*Problem details*.
Every line from the start of the records below to the line containing "structure tokens, strides" should be retyped exactly, that line included, and no others.

━━ Material for this task

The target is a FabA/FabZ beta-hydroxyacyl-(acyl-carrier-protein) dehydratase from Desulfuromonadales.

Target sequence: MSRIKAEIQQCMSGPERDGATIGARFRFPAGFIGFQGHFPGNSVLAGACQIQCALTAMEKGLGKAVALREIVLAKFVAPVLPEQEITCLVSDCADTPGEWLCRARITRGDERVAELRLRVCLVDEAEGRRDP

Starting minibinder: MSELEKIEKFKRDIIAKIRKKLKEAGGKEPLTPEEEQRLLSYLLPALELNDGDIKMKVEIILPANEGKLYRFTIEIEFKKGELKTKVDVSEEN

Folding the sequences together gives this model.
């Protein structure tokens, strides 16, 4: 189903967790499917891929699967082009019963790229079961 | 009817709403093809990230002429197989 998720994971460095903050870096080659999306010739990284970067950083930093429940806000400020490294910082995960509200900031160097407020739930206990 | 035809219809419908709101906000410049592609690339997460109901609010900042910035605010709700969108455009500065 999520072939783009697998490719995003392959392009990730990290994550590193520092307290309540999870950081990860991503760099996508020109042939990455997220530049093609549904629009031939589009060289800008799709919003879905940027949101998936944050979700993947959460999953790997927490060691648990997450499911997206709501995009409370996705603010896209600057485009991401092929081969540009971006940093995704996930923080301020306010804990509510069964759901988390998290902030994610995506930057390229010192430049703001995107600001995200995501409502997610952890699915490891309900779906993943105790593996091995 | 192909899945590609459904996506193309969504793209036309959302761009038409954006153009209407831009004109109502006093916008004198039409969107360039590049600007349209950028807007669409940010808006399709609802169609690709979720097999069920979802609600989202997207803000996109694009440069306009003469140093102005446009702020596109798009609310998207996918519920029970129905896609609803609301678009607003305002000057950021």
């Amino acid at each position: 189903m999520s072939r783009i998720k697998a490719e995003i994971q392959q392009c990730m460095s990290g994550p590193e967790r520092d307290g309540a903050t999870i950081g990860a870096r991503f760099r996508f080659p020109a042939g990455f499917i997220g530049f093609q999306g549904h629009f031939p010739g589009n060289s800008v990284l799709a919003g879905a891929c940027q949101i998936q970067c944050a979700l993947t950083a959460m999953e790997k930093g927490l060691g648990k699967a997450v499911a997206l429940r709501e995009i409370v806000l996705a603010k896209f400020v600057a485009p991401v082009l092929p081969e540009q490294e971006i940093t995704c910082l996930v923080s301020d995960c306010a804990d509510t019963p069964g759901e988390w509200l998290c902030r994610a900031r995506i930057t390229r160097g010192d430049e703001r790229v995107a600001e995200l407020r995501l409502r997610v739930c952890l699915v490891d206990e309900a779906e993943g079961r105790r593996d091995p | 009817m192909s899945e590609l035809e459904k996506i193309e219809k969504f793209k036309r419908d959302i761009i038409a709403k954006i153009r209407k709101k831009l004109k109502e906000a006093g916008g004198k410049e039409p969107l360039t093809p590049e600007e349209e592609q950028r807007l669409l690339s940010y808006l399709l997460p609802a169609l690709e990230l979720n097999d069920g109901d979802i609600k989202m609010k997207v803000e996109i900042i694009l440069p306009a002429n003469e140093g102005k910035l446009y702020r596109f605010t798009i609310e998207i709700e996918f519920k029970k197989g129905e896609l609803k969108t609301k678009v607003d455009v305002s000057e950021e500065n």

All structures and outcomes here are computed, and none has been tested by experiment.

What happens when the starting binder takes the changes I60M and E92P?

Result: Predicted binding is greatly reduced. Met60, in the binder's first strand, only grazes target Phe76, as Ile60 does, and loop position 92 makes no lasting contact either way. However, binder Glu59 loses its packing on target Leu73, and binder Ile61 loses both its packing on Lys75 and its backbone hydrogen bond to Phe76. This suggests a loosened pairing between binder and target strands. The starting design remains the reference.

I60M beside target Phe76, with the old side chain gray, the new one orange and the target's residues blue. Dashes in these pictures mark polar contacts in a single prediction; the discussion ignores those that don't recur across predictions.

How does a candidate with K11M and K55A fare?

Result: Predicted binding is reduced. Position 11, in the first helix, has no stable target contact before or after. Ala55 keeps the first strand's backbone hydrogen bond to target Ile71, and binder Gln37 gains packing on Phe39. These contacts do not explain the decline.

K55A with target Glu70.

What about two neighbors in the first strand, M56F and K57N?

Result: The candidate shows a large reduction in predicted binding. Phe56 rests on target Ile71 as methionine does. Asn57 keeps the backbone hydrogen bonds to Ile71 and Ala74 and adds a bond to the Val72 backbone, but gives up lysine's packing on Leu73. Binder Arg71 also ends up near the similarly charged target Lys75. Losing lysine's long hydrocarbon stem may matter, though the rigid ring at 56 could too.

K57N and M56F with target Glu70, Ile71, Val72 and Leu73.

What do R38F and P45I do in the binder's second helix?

━━━━

*Exercise solution*.
The target is a FabA/FabZ beta-hydroxyacyl-(acyl-carrier-protein) dehydratase from Desulfuromonadales.

Target sequence: MSRIKAEIQQCMSGPERDGATIGARFRFPAGFIGFQGHFPGNSVLAGACQIQCALTAMEKGLGKAVALREIVLAKFVAPVLPEQEITCLVSDCADTPGEWLCRARITRGDERVAELRLRVCLVDEAEGRRDP

Starting minibinder: MSELEKIEKFKRDIIAKIRKKLKEAGGKEPLTPEEEQRLLSYLLPALELNDGDIKMKVEIILPANEGKLYRFTIEIEFKKGELKTKVDVSEEN

Folding the sequences together gives this model.
């Protein structure tokens, strides 16, 4: 189903967790499917891929699967082009019963790229079961 | 009817709403093809990230002429197989 998720994971460095903050870096080659999306010739990284970067950083930093429940806000400020490294910082995960509200900031160097407020739930206990 | 035809219809419908709101906000410049592609690339997460109901609010900042910035605010709700969108455009500065 999520072939783009697998490719995003392959392009990730990290994550590193520092307290309540999870950081990860991503760099996508020109042939990455997220530049093609549904629009031939589009060289800008799709919003879905940027949101998936944050979700993947959460999953790997927490060691648990997450499911997206709501995009409370996705603010896209600057485009991401092929081969540009971006940093995704996930923080301020306010804990509510069964759901988390998290902030994610995506930057390229010192430049703001995107600001995200995501409502997610952890699915490891309900779906993943105790593996091995 | 192909899945590609459904996506193309969504793209036309959302761009038409954006153009209407831009004109109502006093916008004198039409969107360039590049600007349209950028807007669409940010808006399709609802169609690709979720097999069920979802609600989202997207803000996109694009440069306009003469140093102005446009702020596109798009609310998207996918519920029970129905896609609803609301678009607003305002000057950021």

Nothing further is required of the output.